Since I also sew , I cannot always say the same thing about the sewing community( clothing ) except for quilters who are as awesome as the on line knitting sites,,,,, they really DO help each other out , but I digress,,,,)
I have the first book in the book of pattern series,, and I cant tell you how many times I use that book for mittens, hats , as a starting point/ Ghat book has paid for itself many times over already.
I have already emptied my( Large) knitting library by donating to various places; I do cherish the classics by EZ, Barbara Walkers, Meg Swanson, Alice Staremore and such,those stay w/me forever~,
With these guidelines, and a stitch pattern book I would think one could achieve just about anything if they tried!
As an added note I do knit my fair isle work bottom up, but I already have the perfected the fit from a top down garment that I have already made up so I do use the other method when called for perhaps a few times per year;
Thank you for the great review and now I cannot WAIT for my book to arrive!
~ Happy knitting to all~

Posted on Aug 10, 2012 12:30:58 AM PDT
[Deleted by the author on Aug 10, 2012 12:34:21 AM PDT]

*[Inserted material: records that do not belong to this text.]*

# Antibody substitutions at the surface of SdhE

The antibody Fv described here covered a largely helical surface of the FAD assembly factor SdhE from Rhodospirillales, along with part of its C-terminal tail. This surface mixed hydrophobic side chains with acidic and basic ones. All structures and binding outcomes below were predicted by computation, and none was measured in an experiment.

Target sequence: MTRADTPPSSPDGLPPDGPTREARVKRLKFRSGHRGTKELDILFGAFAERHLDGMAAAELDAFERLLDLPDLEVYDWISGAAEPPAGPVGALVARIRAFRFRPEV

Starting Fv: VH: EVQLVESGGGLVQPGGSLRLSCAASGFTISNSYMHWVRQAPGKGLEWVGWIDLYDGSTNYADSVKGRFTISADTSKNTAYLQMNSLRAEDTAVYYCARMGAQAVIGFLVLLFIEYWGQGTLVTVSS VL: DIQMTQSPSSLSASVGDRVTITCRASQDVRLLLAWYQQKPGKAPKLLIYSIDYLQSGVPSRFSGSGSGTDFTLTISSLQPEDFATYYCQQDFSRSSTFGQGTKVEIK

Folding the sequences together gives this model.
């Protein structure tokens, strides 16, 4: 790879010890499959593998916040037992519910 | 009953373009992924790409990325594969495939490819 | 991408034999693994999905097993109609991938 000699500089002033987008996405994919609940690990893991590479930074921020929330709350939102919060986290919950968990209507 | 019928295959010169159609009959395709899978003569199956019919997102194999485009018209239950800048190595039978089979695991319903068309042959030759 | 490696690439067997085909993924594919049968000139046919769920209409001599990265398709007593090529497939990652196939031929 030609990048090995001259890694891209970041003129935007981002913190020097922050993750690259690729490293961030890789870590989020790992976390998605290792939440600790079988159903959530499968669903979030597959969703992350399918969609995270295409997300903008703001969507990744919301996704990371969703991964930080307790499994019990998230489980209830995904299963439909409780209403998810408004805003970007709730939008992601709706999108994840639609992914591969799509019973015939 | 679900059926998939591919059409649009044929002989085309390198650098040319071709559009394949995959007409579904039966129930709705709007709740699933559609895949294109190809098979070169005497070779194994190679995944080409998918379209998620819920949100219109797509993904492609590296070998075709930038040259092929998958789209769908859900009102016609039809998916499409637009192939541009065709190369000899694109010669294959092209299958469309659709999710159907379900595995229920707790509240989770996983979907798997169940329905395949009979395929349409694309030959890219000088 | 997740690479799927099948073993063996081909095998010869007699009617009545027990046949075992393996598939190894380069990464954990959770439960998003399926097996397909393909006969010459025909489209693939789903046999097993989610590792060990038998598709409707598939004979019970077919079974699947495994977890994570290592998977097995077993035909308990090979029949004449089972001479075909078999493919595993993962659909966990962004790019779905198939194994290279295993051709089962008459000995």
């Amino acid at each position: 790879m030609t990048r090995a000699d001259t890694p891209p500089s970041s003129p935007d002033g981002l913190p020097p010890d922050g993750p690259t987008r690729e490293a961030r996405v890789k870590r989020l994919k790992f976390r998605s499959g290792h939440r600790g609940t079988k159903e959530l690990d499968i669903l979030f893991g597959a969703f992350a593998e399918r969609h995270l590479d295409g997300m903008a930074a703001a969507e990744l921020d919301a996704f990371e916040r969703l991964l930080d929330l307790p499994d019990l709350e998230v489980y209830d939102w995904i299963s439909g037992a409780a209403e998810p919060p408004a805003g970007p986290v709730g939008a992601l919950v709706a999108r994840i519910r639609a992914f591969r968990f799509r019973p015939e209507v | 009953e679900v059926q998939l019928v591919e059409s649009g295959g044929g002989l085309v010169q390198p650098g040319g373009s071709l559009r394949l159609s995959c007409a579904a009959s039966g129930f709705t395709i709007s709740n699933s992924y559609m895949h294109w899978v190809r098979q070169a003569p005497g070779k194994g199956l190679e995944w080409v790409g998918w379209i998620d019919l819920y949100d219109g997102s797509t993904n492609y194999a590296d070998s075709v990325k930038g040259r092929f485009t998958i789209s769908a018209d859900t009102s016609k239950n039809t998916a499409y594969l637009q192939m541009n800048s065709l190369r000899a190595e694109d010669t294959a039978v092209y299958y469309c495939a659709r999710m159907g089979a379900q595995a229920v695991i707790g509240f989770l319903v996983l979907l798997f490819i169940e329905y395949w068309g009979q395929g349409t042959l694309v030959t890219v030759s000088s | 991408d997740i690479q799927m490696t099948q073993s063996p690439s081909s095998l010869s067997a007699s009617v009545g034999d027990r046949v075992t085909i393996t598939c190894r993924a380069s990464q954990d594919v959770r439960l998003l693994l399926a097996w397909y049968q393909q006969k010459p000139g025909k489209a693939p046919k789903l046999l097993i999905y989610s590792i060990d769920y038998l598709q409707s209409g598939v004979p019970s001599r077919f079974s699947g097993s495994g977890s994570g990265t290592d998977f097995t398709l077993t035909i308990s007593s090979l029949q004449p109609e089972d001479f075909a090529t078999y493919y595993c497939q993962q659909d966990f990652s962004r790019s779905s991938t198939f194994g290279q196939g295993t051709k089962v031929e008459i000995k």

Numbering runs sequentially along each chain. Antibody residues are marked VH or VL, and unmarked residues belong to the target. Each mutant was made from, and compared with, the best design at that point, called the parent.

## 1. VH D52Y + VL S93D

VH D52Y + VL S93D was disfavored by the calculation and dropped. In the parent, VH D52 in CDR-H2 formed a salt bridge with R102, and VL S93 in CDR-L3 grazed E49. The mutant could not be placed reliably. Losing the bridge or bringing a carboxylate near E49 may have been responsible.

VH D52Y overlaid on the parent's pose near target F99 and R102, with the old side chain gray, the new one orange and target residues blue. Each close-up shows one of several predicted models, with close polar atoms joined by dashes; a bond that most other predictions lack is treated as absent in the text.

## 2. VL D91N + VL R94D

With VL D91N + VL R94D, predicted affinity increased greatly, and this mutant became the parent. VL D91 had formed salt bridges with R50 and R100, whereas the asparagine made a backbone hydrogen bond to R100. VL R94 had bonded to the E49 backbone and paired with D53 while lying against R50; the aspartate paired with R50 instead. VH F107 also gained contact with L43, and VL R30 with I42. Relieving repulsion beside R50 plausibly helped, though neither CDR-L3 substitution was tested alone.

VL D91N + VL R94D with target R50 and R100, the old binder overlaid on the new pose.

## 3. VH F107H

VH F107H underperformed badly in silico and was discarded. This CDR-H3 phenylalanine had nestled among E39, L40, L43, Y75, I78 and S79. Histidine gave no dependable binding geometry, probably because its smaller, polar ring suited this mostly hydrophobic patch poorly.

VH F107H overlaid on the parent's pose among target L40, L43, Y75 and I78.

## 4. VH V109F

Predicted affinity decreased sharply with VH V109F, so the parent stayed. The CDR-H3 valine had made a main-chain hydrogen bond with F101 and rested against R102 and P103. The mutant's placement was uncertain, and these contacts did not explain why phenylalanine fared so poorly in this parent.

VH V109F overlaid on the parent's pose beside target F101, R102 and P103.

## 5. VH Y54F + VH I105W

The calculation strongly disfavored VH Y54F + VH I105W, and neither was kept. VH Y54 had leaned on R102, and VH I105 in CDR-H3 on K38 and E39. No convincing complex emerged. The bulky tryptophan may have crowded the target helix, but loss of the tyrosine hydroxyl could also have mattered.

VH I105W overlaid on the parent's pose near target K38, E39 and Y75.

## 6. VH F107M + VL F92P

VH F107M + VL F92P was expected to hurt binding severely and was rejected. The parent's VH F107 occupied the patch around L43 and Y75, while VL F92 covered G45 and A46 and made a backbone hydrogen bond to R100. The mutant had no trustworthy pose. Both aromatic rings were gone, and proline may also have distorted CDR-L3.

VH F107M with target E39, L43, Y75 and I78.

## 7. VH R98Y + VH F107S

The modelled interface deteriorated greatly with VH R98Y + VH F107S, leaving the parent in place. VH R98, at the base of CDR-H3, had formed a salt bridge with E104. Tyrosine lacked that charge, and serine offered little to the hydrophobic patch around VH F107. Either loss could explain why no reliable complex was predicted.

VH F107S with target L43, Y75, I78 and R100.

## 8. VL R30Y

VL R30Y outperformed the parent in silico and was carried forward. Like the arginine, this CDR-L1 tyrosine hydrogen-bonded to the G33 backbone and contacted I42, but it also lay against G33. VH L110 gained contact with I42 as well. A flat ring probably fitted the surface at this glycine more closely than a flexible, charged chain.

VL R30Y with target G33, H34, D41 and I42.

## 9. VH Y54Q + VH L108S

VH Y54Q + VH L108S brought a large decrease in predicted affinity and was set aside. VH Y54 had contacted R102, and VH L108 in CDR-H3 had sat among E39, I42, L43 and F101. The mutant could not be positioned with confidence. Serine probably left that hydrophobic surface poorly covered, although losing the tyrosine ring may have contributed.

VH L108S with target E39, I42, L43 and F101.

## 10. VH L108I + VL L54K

Posted on Mar 4, 2013 9:36:15 AM PST
Castlekeeper says:
Thank you for your review, and I would like to know how this book compares to the author's previous sweater book. Yours is the first review that mentions it. Is this book an enhanced version? Is there any reason to buy that book over this one?

In reply to an earlier post on Mar 27, 2013 5:43:06 PM PDT
The sweaters in the previous book are all knitted from the bottom up. It is an excellent book as well.

In reply to an earlier post on Mar 27, 2013 7:17:07 PM PDT
Castlekeeper says:
Thank you R.L.! You are the first person to describe the real difference between these two books, of the many dozens of reviews I've read. I'm more interested in the top-down one.